São exemplos de contribuições sociais instituídas:

  1. PIS (Contribuição para o Programa de Integração Social): Lei Complementar nº 7/1970
  2. Pasep (Contribuição para o Programa de Formação do Patrimônio do Servidor Público): Lei Complementar nº 8/1970
  3. Cofins (Contribuição para o Financiamento da Seguridade Social): Lei nº 10.833/2003
  4. Cofins-Importação: Lei nº 10.863/2004
  5. CSLL (Contribuição Social sobre o Lucro Líquido): Lei nº 7.689/1988
  6. Contribuição Social do Trabalhador: Lei nº 8.212/1991, art. 11

As contribuições previdenciárias são uma espécie da contribuição especial de tipo social. O rótulo identifica contribuições especiais sociais que custeiam os benefícios previdenciárias e são devidas pelos segurados e pelas empresas (arts. 20 e 23, Lei nº 8.212/1991).
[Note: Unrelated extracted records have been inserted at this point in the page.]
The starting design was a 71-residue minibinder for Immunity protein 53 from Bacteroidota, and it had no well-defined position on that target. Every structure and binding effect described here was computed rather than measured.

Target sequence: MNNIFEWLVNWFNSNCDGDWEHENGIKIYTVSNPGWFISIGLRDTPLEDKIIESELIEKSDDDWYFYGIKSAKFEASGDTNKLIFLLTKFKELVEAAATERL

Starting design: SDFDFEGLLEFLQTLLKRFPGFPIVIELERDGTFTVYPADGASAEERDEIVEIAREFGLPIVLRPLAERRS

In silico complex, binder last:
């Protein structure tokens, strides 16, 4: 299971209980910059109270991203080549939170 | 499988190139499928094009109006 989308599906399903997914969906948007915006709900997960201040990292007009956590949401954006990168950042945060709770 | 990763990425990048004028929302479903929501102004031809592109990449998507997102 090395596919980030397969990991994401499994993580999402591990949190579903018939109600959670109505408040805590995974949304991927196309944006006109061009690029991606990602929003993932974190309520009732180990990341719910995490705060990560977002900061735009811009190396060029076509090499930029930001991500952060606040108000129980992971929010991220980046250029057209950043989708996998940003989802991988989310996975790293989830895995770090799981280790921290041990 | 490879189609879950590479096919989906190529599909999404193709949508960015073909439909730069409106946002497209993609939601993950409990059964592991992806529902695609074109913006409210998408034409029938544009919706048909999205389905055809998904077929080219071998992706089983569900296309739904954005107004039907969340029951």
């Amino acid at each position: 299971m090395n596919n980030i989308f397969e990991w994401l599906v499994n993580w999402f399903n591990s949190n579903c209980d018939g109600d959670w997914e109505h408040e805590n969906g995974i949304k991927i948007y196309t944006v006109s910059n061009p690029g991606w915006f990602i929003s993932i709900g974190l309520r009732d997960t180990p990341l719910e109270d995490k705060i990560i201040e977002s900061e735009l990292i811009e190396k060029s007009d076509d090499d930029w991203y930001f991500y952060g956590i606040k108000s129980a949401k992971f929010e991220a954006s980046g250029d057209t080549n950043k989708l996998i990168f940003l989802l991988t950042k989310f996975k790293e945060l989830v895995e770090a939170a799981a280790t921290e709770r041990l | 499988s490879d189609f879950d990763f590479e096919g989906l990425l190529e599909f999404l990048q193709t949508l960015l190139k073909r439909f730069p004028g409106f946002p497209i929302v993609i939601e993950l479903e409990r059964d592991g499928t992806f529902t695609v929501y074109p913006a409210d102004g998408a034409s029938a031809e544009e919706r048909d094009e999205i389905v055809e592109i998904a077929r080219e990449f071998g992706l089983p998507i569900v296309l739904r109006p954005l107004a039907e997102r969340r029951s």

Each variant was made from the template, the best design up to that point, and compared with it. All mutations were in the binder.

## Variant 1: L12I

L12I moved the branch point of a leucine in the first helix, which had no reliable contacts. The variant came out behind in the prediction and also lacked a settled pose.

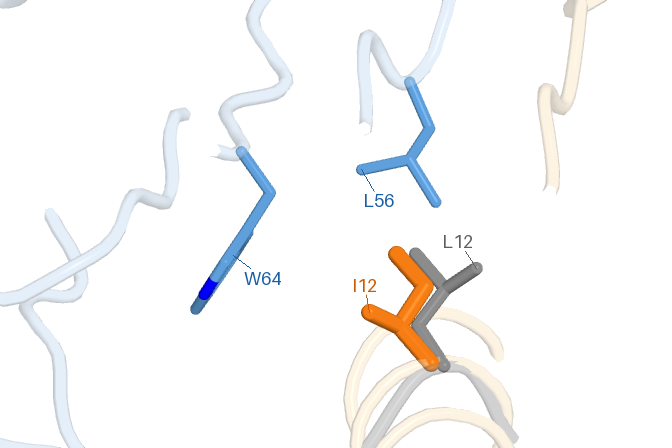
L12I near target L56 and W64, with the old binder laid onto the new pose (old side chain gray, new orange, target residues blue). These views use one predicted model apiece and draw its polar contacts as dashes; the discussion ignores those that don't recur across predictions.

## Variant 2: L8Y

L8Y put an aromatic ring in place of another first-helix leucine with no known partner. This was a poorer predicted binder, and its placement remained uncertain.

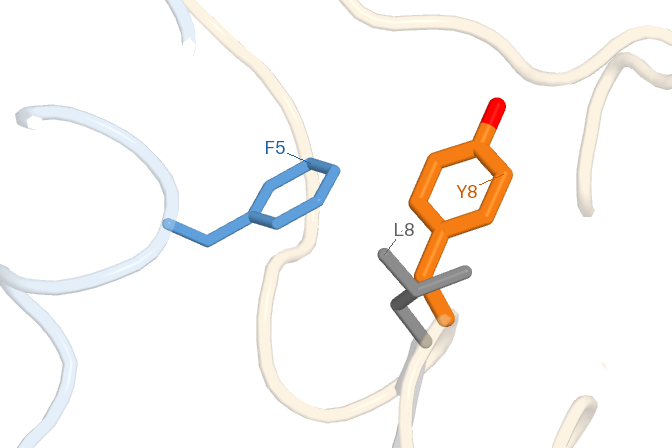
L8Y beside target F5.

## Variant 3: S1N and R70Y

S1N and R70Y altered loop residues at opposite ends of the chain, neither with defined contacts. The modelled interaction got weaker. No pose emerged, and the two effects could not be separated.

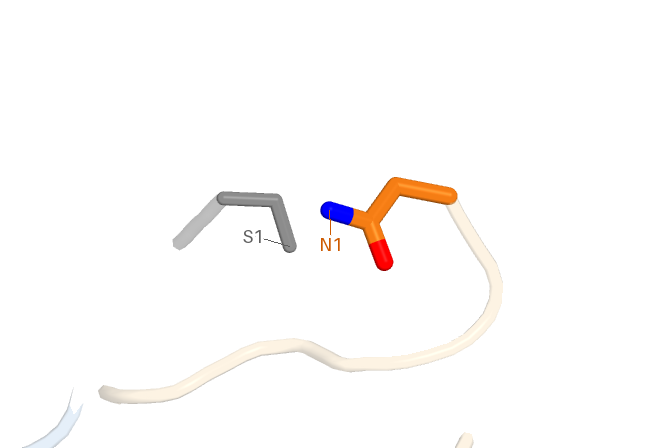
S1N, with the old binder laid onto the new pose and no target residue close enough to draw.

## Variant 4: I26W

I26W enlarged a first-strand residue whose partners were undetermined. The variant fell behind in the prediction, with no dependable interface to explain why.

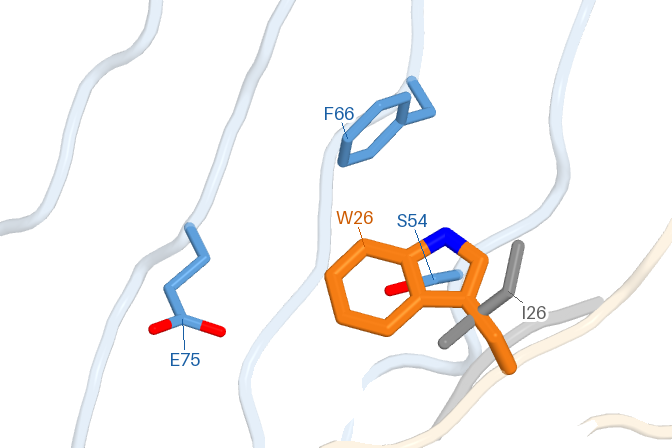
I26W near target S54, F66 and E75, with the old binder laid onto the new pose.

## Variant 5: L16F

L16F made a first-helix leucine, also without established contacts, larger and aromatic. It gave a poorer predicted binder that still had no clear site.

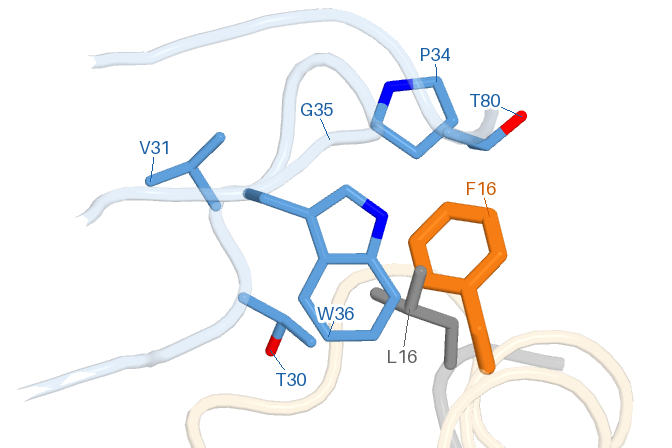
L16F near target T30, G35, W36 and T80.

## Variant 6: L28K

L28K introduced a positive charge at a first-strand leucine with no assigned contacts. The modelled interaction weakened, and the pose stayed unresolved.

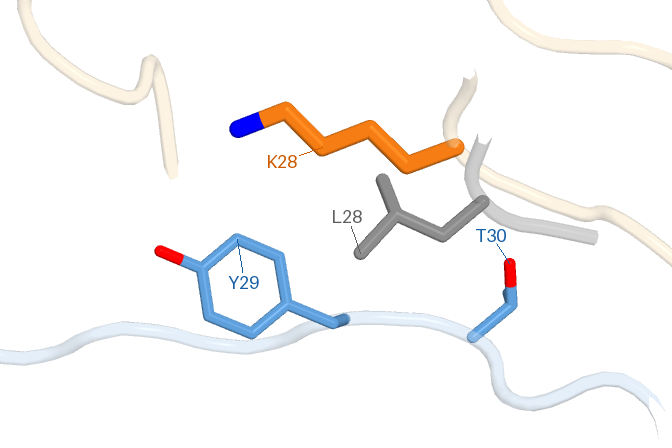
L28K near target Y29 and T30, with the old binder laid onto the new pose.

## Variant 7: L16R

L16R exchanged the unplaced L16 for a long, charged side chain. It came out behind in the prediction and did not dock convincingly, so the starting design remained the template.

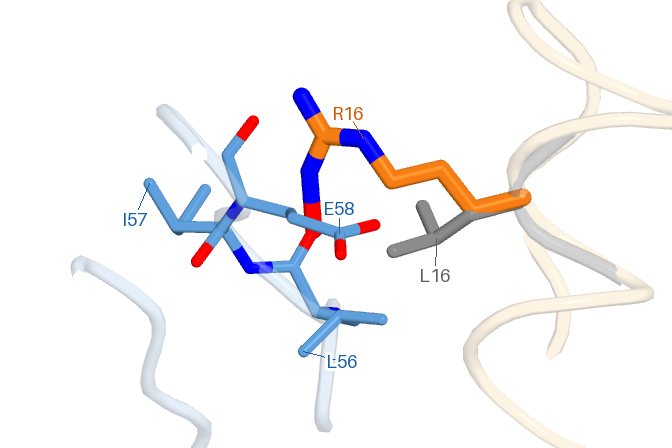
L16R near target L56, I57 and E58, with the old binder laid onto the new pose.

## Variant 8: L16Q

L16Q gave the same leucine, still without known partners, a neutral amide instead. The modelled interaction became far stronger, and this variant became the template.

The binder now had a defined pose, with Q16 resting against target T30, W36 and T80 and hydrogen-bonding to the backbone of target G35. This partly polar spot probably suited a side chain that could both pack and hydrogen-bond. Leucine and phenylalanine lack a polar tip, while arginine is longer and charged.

O FGTS (Fundo de Garantia por Tempo de Serviço) não tem natureza tributária.

A instituição das contribuições sociais ou sua majoração deve respeitar a anterioridade nonagesimal (art. 195, § 6º, CF88).

Há outras disposições constitucionais acerca da incidência delas. Segundo o art. 149, § 2º, da CF88, as contribuições sociais:

I – não incidirão sobre as receitas decorrentes de exportação;

II – incidirão também sobre a importação de produtos estrangeiros ou serviços;

III – poderão ter alíquotas:

a) ad valorem, tendo por base o faturamento, a receita bruta ou o valor da operação e, no caso de importação, o valor aduaneiro;

b) específica, tendo por base a unidade de medida adotada.

§ 3º. A pessoa natural destinatária das operações de importação poderá ser equiparada a pessoa jurídica, na forma da lei.

§ 4º. A lei definirá as hipóteses em que as contribuições incidirão uma única vez.

As contribuições de intervenção no domínio econômico (Cides) correspondem a uma manifestação do poder de polícia do Estado, quando este último busca regular mercados com potencial de crise.

São exemplos de Cides a Cide-Combustíveis (art. 177, § 4º, CF88 e Lei nº 10.233/2001), a Cide-Royalties do petróleo (Lei nº 10.168/2000) e a Contribuição geral para os serviços sociais (art. 240, CF88 – custeio do Sistema S).

As Cides são instituídas mediante lei ordinária, ou, no âmbito federal, medida provisória.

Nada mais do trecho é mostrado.